Roche seeks to make injectable device for Herceptin
BASEL, Switzerland Roche is investing 190 million Swiss francs (U.S. $182 million) into production of a new device that will allow self-administration of one of its breast cancer drugs, the Swiss drug maker announced Wednesday.
The company said the device uses Halozyme Therapeutics’ “Enhanze” technology to allow patients taking Herceptin (trastuzumab) to administer a formulation of the drug themselves without infusion by injecting it into the tissue under the skin. The drug is normally administered by infusion. Infusion takes an hour, but subcutaneous injection takes around five minutes.
Roche said the money would go into production sites in Kaiseraugst, Switzerland, and Mannheim, Germany. A phase 3 clinical trial evaluating the formulation is ongoing.
“We always strive to improve our products and manufacturing technologies, which in turn benefit our patients,” Roche Pharma Global Technical Operations head Pat Yang said. “This innovative formulation and the associated new device are designed to simplify patients’ lives.”
Clinical trial finds Novartis drug reduces progression of MS
BASEL, Switzerland An investigational drug for treating multiple sclerosis reduced progression of disability by more than 30%, according to results of a late-stage clinical trial recently published in The New England Journal of Medicine.
Novartis conducted two phase 3 trials of FTY720 (fingolimod), an oral treatment for MS, administering 0.5-mg and 1.25-mg doses to more than 2,300 patients. The Swiss drug maker applied for approval of the 0.5-mg dose with the Food and Drug Administration in December on account of its posing lower risk to patients.

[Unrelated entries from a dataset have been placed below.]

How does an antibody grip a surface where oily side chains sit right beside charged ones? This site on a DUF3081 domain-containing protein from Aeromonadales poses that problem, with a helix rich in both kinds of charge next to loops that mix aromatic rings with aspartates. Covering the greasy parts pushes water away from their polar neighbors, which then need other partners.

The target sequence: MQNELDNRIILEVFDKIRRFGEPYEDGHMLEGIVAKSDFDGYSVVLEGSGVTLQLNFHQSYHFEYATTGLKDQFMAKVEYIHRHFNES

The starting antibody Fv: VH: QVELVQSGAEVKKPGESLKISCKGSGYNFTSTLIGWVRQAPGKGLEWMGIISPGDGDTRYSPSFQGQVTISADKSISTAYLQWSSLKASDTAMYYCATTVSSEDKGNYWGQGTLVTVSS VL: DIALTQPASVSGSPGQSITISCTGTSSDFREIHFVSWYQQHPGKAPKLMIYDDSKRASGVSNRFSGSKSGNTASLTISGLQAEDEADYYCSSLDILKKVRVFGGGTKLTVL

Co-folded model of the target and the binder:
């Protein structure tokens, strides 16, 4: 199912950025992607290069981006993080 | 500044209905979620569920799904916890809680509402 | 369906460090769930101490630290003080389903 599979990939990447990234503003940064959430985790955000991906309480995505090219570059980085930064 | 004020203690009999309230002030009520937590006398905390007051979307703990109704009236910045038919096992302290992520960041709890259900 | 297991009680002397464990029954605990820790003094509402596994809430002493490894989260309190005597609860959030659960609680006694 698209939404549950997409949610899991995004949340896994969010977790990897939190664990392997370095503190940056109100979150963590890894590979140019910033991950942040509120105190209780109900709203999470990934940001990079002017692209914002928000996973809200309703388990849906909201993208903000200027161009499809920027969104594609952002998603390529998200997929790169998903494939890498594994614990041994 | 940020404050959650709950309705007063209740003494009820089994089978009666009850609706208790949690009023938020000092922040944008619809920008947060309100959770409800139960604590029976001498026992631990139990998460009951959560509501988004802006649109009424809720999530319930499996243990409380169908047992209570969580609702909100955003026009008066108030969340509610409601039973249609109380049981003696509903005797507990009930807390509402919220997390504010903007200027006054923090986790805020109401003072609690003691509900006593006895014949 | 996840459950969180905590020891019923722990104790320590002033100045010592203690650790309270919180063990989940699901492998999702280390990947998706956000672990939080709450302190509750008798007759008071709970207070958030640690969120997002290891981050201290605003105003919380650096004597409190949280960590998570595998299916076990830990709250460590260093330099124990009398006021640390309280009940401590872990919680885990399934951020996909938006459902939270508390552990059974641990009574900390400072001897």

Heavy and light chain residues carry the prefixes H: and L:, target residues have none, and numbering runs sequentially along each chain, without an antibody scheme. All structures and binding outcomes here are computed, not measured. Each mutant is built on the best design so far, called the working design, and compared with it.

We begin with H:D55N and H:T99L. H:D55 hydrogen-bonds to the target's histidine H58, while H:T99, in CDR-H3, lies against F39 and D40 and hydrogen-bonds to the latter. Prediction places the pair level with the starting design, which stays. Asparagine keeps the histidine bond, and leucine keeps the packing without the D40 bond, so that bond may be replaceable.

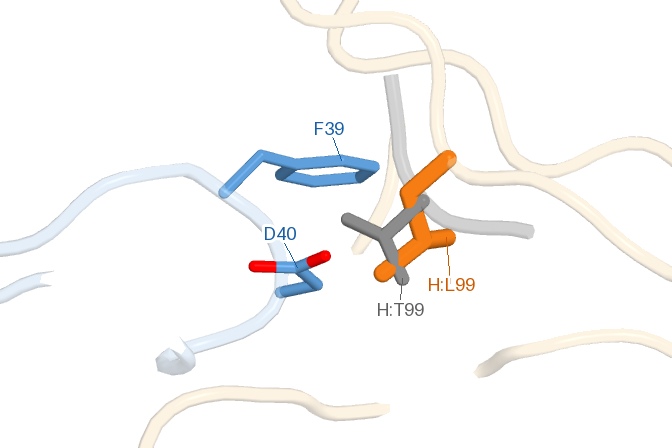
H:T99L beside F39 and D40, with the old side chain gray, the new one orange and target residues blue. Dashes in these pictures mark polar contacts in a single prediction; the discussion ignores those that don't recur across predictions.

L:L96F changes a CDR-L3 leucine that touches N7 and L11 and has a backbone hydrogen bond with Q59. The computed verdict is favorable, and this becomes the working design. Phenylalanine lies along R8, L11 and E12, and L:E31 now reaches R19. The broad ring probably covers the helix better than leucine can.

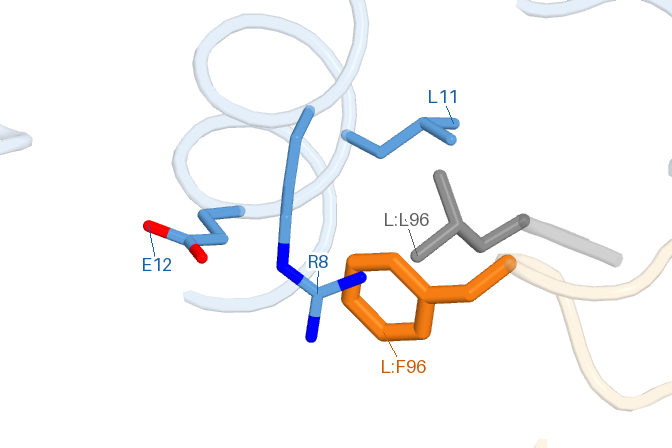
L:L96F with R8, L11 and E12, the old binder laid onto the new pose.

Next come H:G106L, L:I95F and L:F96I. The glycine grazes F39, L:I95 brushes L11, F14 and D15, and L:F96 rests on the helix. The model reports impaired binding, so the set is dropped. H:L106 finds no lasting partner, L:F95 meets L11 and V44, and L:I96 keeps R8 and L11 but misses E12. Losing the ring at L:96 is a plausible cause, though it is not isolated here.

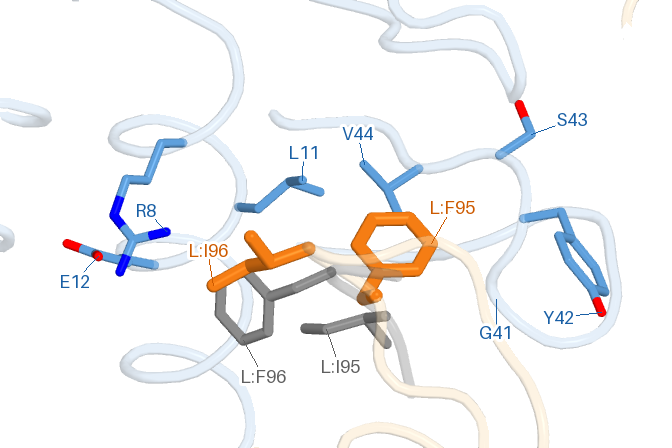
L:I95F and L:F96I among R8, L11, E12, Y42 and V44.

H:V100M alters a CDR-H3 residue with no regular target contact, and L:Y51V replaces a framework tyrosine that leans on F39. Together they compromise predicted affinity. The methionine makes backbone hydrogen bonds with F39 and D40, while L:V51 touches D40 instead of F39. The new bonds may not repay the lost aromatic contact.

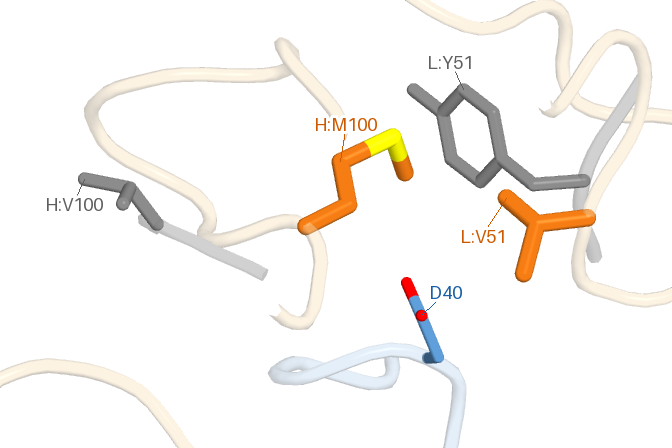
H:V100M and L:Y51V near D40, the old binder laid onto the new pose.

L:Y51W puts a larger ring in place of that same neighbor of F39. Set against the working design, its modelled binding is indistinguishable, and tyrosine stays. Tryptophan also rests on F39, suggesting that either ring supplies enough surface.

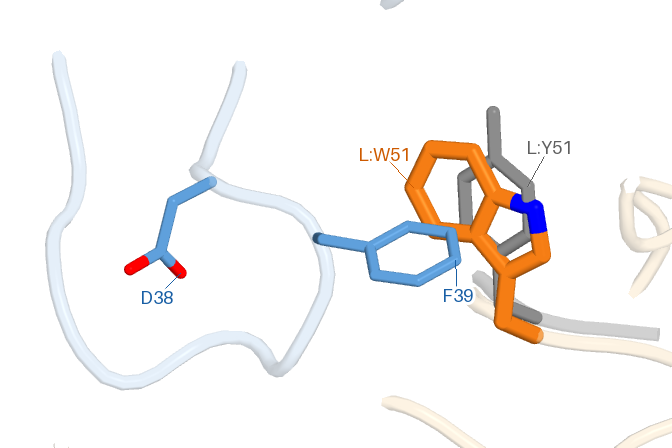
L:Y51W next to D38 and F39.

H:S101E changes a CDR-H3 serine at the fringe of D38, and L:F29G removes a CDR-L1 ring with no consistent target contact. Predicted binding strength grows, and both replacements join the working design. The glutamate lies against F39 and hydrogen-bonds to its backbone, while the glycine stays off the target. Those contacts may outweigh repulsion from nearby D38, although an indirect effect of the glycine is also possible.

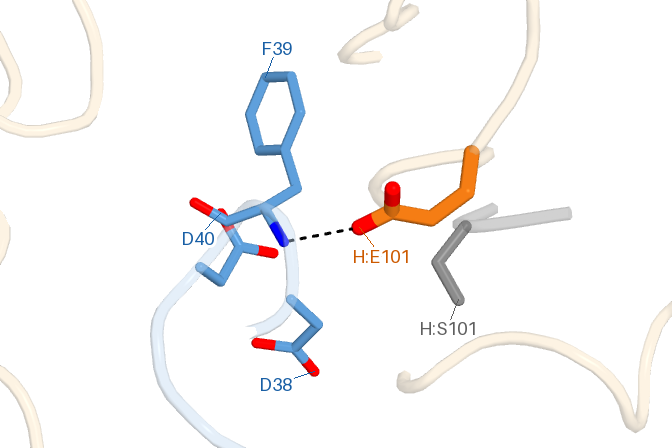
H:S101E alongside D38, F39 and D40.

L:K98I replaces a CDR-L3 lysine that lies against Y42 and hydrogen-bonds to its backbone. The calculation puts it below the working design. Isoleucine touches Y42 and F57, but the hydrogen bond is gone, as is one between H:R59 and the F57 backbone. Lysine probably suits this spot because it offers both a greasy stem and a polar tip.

In one study, which enrolled 1,272 patients and lasted for two years, patients taking the 0.5-mg dose experienced reductions in the risk of three-month and six-month confirmed disability progression by 30% and 37% compared with placebo, respectively, and got similar results from the 1.25-mg dose. In the one-year study, which enrolled 1,292 patients, the 0.5 mg dose reduced relapses by 52% compared with Biogen Idec’s Avonex (interferon beta-1a), while the 1.25-mg dose reduced them by 38%.
“Innovative science leading to new medicines for MS patients is greatly needed,” National Multiple Sclerosis Society EVP research and clinical programs John Richert said in a statement. “The positive results published in The New England Journal of Medicine showing benefit of fingolimod on the clinical and MRI outcomes assessed is very encouraging to MS patients, their families and their physicians.”